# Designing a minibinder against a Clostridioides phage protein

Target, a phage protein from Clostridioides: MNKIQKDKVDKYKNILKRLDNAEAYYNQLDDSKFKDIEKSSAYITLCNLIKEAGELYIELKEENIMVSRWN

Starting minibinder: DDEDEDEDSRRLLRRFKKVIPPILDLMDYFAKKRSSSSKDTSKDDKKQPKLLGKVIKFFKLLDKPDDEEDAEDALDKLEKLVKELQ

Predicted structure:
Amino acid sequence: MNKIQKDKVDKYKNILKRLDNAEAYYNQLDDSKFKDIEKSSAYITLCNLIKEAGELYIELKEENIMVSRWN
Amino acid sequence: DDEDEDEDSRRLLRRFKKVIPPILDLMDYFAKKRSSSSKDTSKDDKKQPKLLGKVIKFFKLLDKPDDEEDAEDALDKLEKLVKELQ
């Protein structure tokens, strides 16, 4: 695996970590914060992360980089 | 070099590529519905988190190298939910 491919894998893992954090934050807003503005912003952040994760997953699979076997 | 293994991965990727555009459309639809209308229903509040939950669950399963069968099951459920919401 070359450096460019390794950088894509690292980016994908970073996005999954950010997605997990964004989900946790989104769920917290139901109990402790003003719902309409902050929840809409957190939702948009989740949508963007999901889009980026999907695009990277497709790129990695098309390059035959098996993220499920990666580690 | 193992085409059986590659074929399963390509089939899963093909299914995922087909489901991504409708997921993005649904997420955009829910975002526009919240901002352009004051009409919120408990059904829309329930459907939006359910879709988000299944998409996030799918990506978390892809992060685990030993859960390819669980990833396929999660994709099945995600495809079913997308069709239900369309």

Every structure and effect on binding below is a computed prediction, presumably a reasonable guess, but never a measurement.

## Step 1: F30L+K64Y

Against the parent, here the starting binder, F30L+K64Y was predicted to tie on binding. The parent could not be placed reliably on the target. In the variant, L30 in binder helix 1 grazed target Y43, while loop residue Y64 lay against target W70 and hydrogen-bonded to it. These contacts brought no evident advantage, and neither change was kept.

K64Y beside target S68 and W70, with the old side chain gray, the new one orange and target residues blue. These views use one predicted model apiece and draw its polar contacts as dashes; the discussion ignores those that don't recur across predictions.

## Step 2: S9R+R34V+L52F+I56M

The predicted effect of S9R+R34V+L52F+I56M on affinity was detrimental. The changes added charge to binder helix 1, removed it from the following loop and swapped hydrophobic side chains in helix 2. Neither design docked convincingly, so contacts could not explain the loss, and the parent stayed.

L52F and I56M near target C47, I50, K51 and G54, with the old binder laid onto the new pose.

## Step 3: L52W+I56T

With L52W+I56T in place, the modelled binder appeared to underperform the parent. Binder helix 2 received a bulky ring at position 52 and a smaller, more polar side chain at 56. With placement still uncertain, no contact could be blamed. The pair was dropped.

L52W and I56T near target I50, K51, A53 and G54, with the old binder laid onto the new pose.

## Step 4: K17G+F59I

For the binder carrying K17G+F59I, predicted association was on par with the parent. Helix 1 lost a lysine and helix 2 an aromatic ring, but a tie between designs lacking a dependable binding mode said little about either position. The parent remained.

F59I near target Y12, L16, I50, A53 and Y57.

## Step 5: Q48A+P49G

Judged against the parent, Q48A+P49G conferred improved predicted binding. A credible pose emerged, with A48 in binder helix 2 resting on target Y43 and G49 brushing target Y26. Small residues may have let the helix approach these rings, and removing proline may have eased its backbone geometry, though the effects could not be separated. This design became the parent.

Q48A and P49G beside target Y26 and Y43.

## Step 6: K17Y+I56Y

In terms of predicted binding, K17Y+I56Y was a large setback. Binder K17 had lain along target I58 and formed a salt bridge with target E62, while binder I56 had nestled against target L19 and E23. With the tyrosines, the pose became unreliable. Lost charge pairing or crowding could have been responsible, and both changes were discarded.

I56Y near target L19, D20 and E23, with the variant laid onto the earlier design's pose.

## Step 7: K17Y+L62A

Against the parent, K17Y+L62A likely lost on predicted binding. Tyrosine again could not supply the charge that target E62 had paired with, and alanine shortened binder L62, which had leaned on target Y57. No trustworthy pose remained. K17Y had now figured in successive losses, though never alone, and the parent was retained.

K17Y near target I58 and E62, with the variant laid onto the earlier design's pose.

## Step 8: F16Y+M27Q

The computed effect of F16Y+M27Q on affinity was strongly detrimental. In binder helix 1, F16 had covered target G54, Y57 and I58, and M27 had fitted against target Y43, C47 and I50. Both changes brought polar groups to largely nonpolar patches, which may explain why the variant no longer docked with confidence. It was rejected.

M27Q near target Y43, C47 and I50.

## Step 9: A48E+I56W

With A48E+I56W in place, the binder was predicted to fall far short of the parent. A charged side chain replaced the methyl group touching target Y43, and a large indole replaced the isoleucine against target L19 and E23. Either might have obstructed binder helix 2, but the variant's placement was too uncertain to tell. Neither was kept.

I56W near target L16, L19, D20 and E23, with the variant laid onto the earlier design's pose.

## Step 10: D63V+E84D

• _PROBLEM TO SOLVE_:
Wherever the string "that" occurs in the listing, return the line it sits on.

• _REPLY TO THE EXERCISE_:
K64Y beside target S68 and W70, with the old side chain gray, the new one orange and target residues blue. These views use one predicted model apiece and draw its polar contacts as dashes; the discussion ignores those that don't recur across predictions.
Against the parent, K17Y+L62A likely lost on predicted binding. Tyrosine again could not supply the charge that target E62 had paired with, and alanine shortened binder L62, which had leaned on target Y57. No trustworthy pose remained. K17Y had now figured in successive losses, though never alone, and the parent was retained.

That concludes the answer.